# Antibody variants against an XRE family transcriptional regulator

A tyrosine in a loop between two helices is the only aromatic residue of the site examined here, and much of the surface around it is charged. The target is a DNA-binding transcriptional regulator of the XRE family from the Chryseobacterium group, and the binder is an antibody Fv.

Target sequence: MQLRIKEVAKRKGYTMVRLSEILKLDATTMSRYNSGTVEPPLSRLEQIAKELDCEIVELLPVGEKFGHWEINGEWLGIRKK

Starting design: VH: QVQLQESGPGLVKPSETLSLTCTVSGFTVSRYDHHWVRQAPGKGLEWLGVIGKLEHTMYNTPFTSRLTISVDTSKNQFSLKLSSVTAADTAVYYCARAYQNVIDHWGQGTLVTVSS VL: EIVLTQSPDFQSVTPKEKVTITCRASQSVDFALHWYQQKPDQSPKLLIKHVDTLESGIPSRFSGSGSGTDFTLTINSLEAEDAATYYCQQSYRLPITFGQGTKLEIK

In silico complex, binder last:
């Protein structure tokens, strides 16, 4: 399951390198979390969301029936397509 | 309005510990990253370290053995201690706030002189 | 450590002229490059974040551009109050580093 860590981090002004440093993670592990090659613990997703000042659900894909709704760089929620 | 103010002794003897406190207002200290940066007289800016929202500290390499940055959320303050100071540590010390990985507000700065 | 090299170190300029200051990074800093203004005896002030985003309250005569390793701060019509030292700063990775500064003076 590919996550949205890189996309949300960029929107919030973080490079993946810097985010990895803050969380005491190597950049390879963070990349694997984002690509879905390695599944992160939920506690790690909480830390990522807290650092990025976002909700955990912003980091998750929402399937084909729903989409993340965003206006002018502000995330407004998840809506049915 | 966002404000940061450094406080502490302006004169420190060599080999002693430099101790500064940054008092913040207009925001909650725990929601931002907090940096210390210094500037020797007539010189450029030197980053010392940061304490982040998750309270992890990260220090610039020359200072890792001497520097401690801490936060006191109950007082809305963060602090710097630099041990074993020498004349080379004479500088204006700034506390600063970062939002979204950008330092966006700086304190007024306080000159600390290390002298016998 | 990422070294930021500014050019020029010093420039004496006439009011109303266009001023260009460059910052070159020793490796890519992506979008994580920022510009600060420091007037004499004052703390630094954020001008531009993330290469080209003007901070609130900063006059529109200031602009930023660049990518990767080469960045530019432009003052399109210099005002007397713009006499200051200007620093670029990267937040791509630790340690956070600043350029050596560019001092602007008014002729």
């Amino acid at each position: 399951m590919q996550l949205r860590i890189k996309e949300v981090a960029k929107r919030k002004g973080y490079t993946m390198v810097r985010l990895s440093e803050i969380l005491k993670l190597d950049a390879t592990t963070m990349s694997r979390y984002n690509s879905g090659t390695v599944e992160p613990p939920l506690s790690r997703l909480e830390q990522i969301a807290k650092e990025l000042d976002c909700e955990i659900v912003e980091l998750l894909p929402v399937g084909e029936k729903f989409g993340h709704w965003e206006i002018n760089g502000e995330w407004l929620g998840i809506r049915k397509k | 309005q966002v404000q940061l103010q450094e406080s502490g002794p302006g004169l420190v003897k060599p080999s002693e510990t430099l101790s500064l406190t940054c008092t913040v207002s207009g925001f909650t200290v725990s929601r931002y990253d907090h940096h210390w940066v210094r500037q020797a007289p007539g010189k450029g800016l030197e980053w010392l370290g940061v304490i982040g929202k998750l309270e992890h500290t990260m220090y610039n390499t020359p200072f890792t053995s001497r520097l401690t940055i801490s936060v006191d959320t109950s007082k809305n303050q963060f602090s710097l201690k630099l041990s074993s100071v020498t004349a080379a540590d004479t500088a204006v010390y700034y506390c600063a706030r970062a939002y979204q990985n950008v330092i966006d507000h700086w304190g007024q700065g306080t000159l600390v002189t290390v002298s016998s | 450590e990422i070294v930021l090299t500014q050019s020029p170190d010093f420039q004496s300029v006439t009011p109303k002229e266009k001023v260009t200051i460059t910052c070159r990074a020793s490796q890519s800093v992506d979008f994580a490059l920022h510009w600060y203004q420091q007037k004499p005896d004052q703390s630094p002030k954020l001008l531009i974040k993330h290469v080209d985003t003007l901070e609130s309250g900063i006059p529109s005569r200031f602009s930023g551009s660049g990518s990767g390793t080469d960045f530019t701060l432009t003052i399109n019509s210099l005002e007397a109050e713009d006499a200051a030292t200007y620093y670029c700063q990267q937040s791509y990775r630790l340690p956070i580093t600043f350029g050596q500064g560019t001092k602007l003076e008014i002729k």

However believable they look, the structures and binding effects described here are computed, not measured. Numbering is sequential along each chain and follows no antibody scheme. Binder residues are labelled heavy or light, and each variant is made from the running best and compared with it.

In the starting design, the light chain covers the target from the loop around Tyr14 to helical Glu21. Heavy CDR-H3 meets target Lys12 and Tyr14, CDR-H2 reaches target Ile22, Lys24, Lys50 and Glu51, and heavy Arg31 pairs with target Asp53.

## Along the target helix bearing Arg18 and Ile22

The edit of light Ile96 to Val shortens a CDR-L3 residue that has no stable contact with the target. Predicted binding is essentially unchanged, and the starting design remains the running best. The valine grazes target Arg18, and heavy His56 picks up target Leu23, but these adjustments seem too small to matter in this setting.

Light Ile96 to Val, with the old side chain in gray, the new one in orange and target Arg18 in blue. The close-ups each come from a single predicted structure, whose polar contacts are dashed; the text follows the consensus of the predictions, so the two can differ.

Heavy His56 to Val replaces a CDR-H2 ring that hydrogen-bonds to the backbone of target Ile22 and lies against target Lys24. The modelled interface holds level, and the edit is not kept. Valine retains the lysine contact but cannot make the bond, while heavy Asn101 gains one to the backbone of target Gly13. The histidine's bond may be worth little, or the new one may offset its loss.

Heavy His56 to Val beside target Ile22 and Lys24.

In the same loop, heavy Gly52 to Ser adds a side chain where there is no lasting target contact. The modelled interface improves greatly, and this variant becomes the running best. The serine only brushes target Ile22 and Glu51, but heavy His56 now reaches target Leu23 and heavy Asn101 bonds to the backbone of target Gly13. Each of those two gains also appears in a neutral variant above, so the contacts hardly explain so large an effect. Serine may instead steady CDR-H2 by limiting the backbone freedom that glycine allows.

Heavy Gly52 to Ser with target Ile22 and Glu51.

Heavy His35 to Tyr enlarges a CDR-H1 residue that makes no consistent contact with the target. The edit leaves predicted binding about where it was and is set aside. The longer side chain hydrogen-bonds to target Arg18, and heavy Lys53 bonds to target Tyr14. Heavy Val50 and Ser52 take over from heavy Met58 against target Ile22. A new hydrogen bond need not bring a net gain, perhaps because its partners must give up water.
* * * * *
_Activity_. Go through the data and retype all of it exactly.

_Output for this exercise_.
# Antibody variants against an XRE family transcriptional regulator

A tyrosine in a loop between two helices is the only aromatic residue of the site examined here, and much of the surface around it is charged. The target is a DNA-binding transcriptional regulator of the XRE family from the Chryseobacterium group, and the binder is an antibody Fv.

Target sequence: MQLRIKEVAKRKGYTMVRLSEILKLDATTMSRYNSGTVEPPLSRLEQIAKELDCEIVELLPVGEKFGHWEINGEWLGIRKK

Starting design: VH: QVQLQESGPGLVKPSETLSLTCTVSGFTVSRYDHHWVRQAPGKGLEWLGVIGKLEHTMYNTPFTSRLTISVDTSKNQFSLKLSSVTAADTAVYYCARAYQNVIDHWGQGTLVTVSS VL: EIVLTQSPDFQSVTPKEKVTITCRASQSVDFALHWYQQKPDQSPKLLIKHVDTLESGIPSRFSGSGSGTDFTLTINSLEAEDAATYYCQQSYRLPITFGQGTKLEIK

In silico complex, binder last:
């Protein structure tokens, strides 16, 4: 399951390198979390969301029936397509 | 309005510990990253370290053995201690706030002189 | 450590002229490059974040551009109050580093 860590981090002004440093993670592990090659613990997703000042659900894909709704760089929620 | 103010002794003897406190207002200290940066007289800016929202500290390499940055959320303050100071540590010390990985507000700065 | 090299170190300029200051990074800093203004005896002030985003309250005569390793701060019509030292700063990775500064003076 590919996550949205890189996309949300960029929107919030973080490079993946810097985010990895803050969380005491190597950049390879963070990349694997984002690509879905390695599944992160939920506690790690909480830390990522807290650092990025976002909700955990912003980091998750929402399937084909729903989409993340965003206006002018502000995330407004998840809506049915 | 966002404000940061450094406080502490302006004169420190060599080999002693430099101790500064940054008092913040207009925001909650725990929601931002907090940096210390210094500037020797007539010189450029030197980053010392940061304490982040998750309270992890990260220090610039020359200072890792001497520097401690801490936060006191109950007082809305963060602090710097630099041990074993020498004349080379004479500088204006700034506390600063970062939002979204950008330092966006700086304190007024306080000159600390290390002298016998 | 990422070294930021500014050019020029010093420039004496006439009011109303266009001023260009460059910052070159020793490796890519992506979008994580920022510009600060420091007037004499004052703390630094954020001008531009993330290469080209003007901070609130900063006059529109200031602009930023660049990518990767080469960045530019432009003052399109210099005002007397713009006499200051200007620093670029990267937040791509630790340690956070600043350029050596560019001092602007008014002729």
């Amino acid at each position: 399951m590919q996550l949205r860590i890189k996309e949300v981090a960029k929107r919030k002004g973080y490079t993946m390198v810097r985010l990895s440093e803050i969380l005491k993670l190597d950049a390879t592990t963070m990349s694997r979390y984002n690509s879905g090659t390695v599944e992160p613990p939920l506690s790690r997703l909480e830390q990522i969301a807290k650092e990025l000042d976002c909700e955990i659900v912003e980091l998750l894909p929402v399937g084909e029936k729903f989409g993340h709704w965003e206006i002018n760089g502000e995330w407004l929620g998840i809506r049915k397509k | 309005q966002v404000q940061l103010q450094e406080s502490g002794p302006g004169l420190v003897k060599p080999s002693e510990t430099l101790s500064l406190t940054c008092t913040v207002s207009g925001f909650t200290v725990s929601r931002y990253d907090h940096h210390w940066v210094r500037q020797a007289p007539g010189k450029g800016l030197e980053w010392l370290g940061v304490i982040g929202k998750l309270e992890h500290t990260m220090y610039n390499t020359p200072f890792t053995s001497r520097l401690t940055i801490s936060v006191d959320t109950s007082k809305n303050q963060f602090s710097l201690k630099l041990s074993s100071v020498t004349a080379a540590d004479t500088a204006v010390y700034y506390c600063a706030r970062a939002y979204q990985n950008v330092i966006d507000h700086w304190g007024q700065g306080t000159l600390v002189t290390v002298s016998s | 450590e990422i070294v930021l090299t500014q050019s020029p170190d010093f420039q004496s300029v006439t009011p109303k002229e266009k001023v260009t200051i460059t910052c070159r990074a020793s490796q890519s800093v992506d979008f994580a490059l920022h510009w600060y203004q420091q007037k004499p005896d004052q703390s630094p002030k954020l001008l531009i974040k993330h290469v080209d985003t003007l901070e609130s309250g900063i006059p529109s005569r200031f602009s930023g551009s660049g990518s990767g390793t080469d960045f530019t701060l432009t003052i399109n019509s210099l005002e007397a109050e713009d006499a200051a030292t200007y620093y670029c700063q990267q937040s791509y990775r630790l340690p956070i580093t600043f350029g050596q500064g560019t001092k602007l003076e008014i002729k």

However believable they look, the structures and binding effects described here are computed, not measured. Numbering is sequential along each chain and follows no antibody scheme. Binder residues are labelled heavy or light, and each variant is made from the running best and compared with it.

In the starting design, the light chain covers the target from the loop around Tyr14 to helical Glu21. Heavy CDR-H3 meets target Lys12 and Tyr14, CDR-H2 reaches target Ile22, Lys24, Lys50 and Glu51, and heavy Arg31 pairs with target Asp53.

## Along the target helix bearing Arg18 and Ile22

The edit of light Ile96 to Val shortens a CDR-L3 residue that has no stable contact with the target. Predicted binding is essentially unchanged, and the starting design remains the running best. The valine grazes target Arg18, and heavy His56 picks up target Leu23, but these adjustments seem too small to matter in this setting.

Light Ile96 to Val, with the old side chain in gray, the new one in orange and target Arg18 in blue. The close-ups each come from a single predicted structure, whose polar contacts are dashed; the text follows the consensus of the predictions, so the two can differ.

Heavy His56 to Val replaces a CDR-H2 ring that hydrogen-bonds to the backbone of target Ile22 and lies against target Lys24. The modelled interface holds level, and the edit is not kept. Valine retains the lysine contact but cannot make the bond, while heavy Asn101 gains one to the backbone of target Gly13. The histidine's bond may be worth little, or the new one may offset its loss.

Heavy His56 to Val beside target Ile22 and Lys24.

In the same loop, heavy Gly52 to Ser adds a side chain where there is no lasting target contact. The modelled interface improves greatly, and this variant becomes the running best. The serine only brushes target Ile22 and Glu51, but heavy His56 now reaches target Leu23 and heavy Asn101 bonds to the backbone of target Gly13. Each of those two gains also appears in a neutral variant above, so the contacts hardly explain so large an effect. Serine may instead steady CDR-H2 by limiting the backbone freedom that glycine allows.

Heavy Gly52 to Ser with target Ile22 and Glu51.

Heavy His35 to Tyr enlarges a CDR-H1 residue that makes no consistent contact with the target. The edit leaves predicted binding about where it was and is set aside. The longer side chain hydrogen-bonds to target Arg18, and heavy Lys53 bonds to target Tyr14. Heavy Val50 and Ser52 take over from heavy Met58 against target Ile22. A new hydrogen bond need not bring a net gain, perhaps because its partners must give up water.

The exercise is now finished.